Ah cet enfant-là. Vous savez duquel je parle. Le p’tit là, lui là, celui qui joue toujours tout croche! Y déplace de l’air sans bon sens! Il bouge, ne veut jamais jouer aux mêmes jeux que les autres. Celui qui dérange. Le difficile. Celui qui tape pis qui mord quand il est contrarié. Celui qui ne fait pas toujours les activités proposées, qui aime mieux courir pis sauter partout. Pis en plus, il ne dort pas pendant la sieste. Toujours debout! 

Crédit: Giphy
Une belle représentation de l'état constant de mon enfant. 
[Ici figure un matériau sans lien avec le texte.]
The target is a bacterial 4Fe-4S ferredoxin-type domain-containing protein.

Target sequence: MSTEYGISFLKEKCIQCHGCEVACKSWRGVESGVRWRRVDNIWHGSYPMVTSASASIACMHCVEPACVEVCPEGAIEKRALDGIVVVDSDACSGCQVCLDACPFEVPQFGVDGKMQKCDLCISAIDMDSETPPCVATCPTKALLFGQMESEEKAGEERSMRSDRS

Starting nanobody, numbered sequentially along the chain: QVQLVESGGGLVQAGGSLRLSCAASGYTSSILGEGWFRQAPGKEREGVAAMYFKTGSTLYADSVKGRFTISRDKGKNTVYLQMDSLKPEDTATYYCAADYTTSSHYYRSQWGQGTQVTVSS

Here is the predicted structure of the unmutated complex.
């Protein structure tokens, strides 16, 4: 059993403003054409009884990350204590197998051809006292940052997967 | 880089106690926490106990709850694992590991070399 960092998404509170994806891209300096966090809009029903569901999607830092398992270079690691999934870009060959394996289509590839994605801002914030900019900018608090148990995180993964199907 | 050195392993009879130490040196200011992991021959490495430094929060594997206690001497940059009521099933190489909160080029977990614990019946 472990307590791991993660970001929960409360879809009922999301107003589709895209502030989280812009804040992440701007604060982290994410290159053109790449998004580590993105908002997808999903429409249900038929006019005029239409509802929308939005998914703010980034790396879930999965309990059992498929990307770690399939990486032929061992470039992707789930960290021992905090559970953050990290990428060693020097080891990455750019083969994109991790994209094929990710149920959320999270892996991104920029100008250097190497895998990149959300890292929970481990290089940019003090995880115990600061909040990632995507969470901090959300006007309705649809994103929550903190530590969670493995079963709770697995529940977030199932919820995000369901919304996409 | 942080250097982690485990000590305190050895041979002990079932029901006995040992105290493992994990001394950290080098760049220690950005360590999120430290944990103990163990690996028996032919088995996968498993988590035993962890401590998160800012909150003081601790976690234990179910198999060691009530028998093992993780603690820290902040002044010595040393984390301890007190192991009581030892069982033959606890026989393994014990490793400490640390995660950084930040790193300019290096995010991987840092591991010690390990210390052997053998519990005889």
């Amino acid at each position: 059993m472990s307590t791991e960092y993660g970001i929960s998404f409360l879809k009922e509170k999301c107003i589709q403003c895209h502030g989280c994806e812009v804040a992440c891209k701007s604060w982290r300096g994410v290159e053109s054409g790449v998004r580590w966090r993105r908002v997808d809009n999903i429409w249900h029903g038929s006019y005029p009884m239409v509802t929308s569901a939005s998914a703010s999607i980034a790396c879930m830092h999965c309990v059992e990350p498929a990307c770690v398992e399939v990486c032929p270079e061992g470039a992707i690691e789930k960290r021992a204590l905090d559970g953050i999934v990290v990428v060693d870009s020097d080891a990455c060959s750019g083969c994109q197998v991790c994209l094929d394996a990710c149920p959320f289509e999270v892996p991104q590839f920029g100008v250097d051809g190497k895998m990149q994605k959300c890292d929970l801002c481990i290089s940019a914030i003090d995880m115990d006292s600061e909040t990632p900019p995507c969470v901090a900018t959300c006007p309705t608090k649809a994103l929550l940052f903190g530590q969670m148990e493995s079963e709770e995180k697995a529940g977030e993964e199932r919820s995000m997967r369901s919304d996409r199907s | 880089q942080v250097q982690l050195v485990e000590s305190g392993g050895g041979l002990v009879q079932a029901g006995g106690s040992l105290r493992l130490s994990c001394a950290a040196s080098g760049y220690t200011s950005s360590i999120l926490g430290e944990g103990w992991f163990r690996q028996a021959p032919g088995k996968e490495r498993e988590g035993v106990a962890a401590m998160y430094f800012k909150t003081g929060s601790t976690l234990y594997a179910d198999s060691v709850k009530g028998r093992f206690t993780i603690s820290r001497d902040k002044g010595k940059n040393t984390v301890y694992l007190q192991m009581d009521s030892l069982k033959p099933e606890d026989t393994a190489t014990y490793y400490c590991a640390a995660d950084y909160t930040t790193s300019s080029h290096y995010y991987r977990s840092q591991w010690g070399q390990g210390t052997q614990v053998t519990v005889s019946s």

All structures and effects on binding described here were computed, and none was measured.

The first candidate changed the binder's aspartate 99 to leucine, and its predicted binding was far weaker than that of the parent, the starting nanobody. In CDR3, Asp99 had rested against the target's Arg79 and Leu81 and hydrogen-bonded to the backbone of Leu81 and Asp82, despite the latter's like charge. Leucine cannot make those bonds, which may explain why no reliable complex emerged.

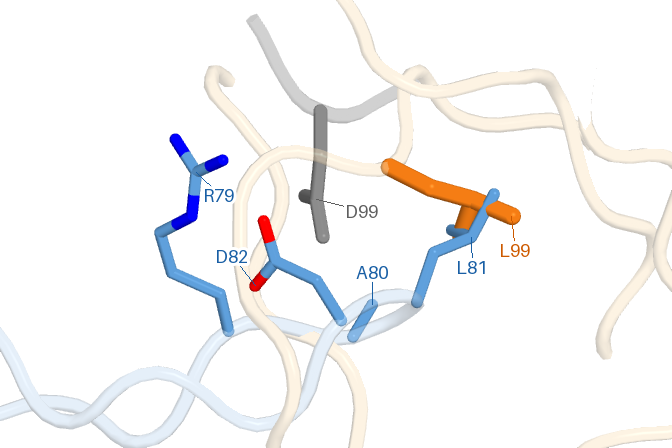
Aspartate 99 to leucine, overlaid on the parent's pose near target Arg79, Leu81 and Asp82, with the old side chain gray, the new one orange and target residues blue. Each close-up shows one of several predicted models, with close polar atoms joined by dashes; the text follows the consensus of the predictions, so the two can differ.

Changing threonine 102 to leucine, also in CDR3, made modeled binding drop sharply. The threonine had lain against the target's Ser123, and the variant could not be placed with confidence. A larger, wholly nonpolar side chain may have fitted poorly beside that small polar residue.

Ce p’tit-là, c'est le mien. Le p’tit tannant de la garderie. Le p’tit chriss. Bien évidemment, ce n’est pas comme ça qu’on l’appelait. Mais le sentiment vécu était le même. Une fois le boulot terminé, j’allais le chercher et je me faisais immanquablement accueillir de la même façon :
 
« Pis, comment ça été aujourd’hui?
— Ouf… »
 
Le « ouf » pas plaisant. Il avait fait ceci, il avait fait cela. Il n'avait pas fait ceci, pas fait cela. Je sentais l’épuisement, le découragement, l'abandon. J’allais le chercher avec appréhension et nervosité. Mon entourage me disait que c’était normal, que la plupart des enfants sont difficiles à cet âge. Il y avait certes une part de ça, mais vu son parcours unique, mon enfant aime tester les limites, vérifier la solidité du cadre et surtout, du lien. Moi, pendant ce temps-là je m’accrochais au slogan parental par excellence, celui que tous les guides, autres parents et matantes bien intentionnés répétaient inlassablement : « Chaque enfant est différent. Il n’y en a pas un de pareil. Vive la différence! »
 
Pourtant, la différence dérangeait. Le mien était terrible à gérer. Difficile. Épuisant. Les gens ont peur, les gens ne savent pas quoi faire, les gens n’aiment pas quand ça ne fit pas correctement. J’ai moi-même dû me battre avec mes propres conceptions, mon propre jugement facile, mon propre « chriss pourquoi qu’il ne fait pas comme les autres ». Mon p’tit, dans sa jeune vie un peu rock’n’roll a déjà dû faire face aux jugements, à la discrimination, à l’intolérance parce qu’il est juste une p’tite coche pas pareil, juste une p’tite affaire trop intense. J’ai entendu des commentaires comme « il n’est pas normal », « il a quelque chose », « il ne fait pas pareil que les autres ». Ça m’horrifiait au début. J’voulais qu’il fit comme il faut. J’voulais que ça soit facile pour lui parce que moi, j’ai jamais fitté dans le moule. J’ai toujours été un peu à côté de la track de la normalité. Pis c’est là que j’me suis dit : on n’est pas supposé accepter la différence? Où est le beau : « chaque enfant est précieux et unique? » 
  
Maintenant, j’ai compris qu’effectivement, tous les enfants sont différents. Et tous les adultes qui gravitent autour également. Les parents comme les intervenants n’ont pas toujours les mêmes façons de penser, d’agir, d’intervenir. Je trouve seulement attristant quand des personnes affirment accepter la différence, mais agissent en rejetant mon enfant. Maintenant, il est dans un autre établissement. Il est le même enfant, avec toutes ses qualités et ses défauts. Mais le soir quand j’arrive, il n’est plus le p’tit tannant. Je ne sens plus ce découragement, cette impuissance, ce négativisme alourdissant. Il n’est plus cet enfant-là, le p’tit chriss. Il est comme les autres, il a ses aspects positifs et négatifs, ses qualités et ses défauts. Je ne suis plus le parent du p’tit chriss. Je suis le parent du p’tit garçon là, lui juste là, dans le coin, celui qui bouge beaucoup, saute et culbute, qui chantonne I Dreamed a Dream pis qui joue aux pouliches. Pis c’est parfait de même.